BEGIN INFORMATION
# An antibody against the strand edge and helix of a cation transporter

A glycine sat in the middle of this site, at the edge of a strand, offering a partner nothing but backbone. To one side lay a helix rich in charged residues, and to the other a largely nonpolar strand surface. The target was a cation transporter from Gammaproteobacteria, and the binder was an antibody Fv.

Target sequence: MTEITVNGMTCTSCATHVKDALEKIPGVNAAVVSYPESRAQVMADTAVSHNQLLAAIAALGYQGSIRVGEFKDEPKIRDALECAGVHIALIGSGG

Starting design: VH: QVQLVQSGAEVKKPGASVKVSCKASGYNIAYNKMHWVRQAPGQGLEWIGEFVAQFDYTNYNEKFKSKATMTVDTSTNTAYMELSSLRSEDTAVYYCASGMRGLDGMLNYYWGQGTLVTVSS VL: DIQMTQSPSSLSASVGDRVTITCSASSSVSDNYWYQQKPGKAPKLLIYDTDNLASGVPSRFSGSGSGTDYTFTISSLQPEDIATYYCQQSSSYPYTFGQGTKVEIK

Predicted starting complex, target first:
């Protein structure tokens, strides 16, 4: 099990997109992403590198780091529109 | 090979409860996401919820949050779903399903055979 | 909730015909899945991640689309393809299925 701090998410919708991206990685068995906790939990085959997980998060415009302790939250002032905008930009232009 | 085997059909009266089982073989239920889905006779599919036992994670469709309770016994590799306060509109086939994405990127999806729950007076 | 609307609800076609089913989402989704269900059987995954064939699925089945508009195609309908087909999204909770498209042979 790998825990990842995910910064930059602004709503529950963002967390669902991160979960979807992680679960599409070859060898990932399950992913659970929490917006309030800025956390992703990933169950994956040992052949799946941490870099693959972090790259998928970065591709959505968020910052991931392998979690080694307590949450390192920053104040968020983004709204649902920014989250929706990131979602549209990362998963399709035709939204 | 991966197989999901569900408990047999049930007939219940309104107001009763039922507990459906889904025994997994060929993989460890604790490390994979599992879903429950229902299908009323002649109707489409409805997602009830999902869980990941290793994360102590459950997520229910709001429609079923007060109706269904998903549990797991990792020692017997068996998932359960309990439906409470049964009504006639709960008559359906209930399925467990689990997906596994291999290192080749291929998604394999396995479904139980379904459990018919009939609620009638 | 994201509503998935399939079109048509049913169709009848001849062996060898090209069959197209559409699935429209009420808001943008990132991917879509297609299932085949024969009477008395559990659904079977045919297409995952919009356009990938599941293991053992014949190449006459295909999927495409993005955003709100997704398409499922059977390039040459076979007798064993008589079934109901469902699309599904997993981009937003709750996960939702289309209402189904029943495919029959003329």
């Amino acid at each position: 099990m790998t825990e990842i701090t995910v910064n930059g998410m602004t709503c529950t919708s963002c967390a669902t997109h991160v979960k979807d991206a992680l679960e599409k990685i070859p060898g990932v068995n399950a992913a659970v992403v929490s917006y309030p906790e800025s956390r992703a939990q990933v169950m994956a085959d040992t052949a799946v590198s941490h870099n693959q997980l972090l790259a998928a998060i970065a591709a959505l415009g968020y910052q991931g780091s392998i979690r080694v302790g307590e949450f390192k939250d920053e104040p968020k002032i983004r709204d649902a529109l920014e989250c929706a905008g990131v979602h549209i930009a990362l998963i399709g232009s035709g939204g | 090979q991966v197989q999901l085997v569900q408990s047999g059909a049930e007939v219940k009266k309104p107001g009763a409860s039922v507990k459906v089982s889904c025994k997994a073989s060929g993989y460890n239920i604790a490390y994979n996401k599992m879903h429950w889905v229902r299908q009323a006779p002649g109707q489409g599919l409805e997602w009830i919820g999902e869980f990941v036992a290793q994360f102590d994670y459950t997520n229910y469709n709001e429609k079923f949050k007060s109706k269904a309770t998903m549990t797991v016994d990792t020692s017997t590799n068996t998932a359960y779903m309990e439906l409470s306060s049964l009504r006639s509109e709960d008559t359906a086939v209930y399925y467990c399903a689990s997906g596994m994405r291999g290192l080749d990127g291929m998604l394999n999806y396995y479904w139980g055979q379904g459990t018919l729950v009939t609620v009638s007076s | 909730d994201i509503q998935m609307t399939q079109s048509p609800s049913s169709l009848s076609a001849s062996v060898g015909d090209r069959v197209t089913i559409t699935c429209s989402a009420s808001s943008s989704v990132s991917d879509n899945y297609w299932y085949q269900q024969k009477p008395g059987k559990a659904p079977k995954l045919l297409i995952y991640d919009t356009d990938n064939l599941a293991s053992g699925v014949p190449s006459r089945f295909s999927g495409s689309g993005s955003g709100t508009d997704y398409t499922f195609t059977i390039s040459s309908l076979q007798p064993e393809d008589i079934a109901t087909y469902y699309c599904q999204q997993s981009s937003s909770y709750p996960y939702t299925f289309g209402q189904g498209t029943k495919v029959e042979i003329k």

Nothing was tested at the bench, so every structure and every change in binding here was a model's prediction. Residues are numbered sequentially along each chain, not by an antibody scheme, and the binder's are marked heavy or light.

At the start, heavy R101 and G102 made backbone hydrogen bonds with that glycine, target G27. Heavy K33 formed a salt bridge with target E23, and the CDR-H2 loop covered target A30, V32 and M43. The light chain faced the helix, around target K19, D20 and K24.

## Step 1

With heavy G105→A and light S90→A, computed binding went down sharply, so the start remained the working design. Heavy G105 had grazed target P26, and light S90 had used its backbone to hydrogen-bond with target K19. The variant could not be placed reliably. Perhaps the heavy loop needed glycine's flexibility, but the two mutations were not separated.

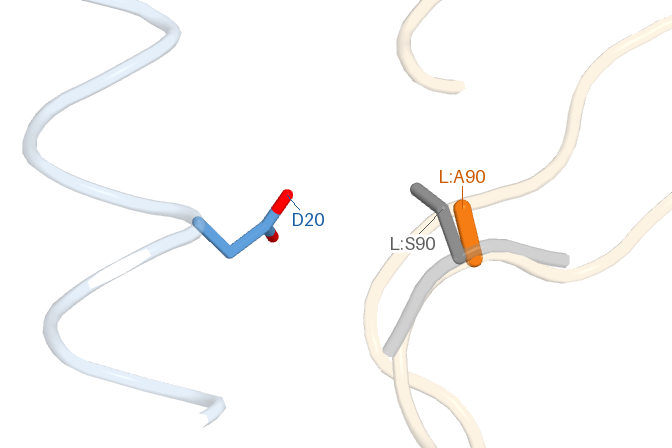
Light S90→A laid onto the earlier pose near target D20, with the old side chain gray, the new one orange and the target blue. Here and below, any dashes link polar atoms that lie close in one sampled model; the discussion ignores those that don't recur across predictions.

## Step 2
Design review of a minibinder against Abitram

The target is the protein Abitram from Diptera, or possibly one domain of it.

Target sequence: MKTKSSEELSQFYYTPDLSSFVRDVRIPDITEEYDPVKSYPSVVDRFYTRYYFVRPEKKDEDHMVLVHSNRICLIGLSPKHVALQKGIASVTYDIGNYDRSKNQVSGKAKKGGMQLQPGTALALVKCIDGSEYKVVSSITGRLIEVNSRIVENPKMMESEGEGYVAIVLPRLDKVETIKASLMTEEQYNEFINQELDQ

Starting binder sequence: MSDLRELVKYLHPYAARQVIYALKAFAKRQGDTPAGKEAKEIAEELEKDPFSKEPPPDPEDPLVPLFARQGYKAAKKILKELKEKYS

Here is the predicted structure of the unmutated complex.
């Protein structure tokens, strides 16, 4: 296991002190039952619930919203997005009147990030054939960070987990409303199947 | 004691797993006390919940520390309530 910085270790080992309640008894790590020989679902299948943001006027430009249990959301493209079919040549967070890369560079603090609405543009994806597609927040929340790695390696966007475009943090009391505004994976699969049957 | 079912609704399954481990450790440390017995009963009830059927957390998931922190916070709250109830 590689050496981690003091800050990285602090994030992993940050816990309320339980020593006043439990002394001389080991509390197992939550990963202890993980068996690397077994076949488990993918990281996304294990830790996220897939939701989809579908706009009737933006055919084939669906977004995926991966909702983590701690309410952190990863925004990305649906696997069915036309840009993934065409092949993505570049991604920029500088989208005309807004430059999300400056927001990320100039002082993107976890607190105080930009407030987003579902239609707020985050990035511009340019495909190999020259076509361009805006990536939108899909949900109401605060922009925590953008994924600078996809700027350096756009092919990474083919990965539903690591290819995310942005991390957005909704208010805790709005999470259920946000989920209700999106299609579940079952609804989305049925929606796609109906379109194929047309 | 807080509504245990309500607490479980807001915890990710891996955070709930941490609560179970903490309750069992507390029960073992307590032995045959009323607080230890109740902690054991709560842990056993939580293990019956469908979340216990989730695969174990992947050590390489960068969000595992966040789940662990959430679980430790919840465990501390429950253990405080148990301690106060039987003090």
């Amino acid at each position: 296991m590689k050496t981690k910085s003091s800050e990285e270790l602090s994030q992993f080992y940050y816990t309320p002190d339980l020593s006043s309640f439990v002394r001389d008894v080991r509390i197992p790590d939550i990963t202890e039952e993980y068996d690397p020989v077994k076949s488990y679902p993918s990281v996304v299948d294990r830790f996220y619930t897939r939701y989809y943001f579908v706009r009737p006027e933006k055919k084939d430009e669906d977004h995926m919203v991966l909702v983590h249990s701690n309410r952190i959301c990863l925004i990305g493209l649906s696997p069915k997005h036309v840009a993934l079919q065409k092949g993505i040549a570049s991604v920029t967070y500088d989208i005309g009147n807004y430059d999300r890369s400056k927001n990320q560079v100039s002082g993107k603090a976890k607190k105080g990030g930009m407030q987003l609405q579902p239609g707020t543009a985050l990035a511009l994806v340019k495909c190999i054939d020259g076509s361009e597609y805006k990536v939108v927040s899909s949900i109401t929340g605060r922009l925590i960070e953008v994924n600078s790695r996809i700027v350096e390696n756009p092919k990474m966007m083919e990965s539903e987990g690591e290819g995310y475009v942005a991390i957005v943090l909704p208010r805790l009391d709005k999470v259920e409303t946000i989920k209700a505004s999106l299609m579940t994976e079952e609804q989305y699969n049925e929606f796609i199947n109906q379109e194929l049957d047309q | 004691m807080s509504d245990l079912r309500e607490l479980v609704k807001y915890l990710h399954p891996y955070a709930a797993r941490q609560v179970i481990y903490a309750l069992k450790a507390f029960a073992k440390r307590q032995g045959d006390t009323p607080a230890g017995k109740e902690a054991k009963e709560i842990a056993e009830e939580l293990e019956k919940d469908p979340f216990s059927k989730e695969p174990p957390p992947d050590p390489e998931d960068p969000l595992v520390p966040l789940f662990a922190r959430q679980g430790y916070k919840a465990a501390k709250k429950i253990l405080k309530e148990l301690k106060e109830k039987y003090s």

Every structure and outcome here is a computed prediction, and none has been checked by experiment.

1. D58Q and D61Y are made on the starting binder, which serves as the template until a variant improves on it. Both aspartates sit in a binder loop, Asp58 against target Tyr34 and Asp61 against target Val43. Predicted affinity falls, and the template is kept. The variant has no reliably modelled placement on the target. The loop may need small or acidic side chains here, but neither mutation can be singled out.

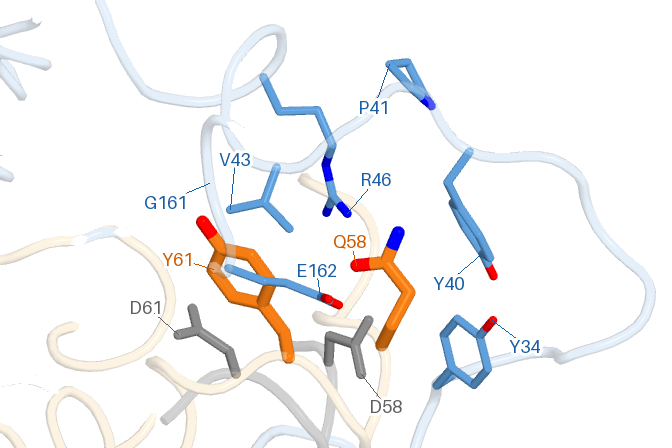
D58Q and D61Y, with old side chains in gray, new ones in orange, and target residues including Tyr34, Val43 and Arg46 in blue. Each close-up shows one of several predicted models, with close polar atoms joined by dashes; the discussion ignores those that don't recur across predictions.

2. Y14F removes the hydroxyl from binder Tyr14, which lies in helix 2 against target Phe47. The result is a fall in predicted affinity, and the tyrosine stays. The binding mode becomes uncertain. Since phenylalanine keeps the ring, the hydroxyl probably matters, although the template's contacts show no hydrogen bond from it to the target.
END INFORMATION
• _PROBLEM TO SOLVE_
Filter the lines above, keeping and copying those that contain "Abitram".

• _REPLY TO THE EXERCISE_
Design review of a minibinder against Abitram
The target is the protein Abitram from Diptera, or possibly one domain of it.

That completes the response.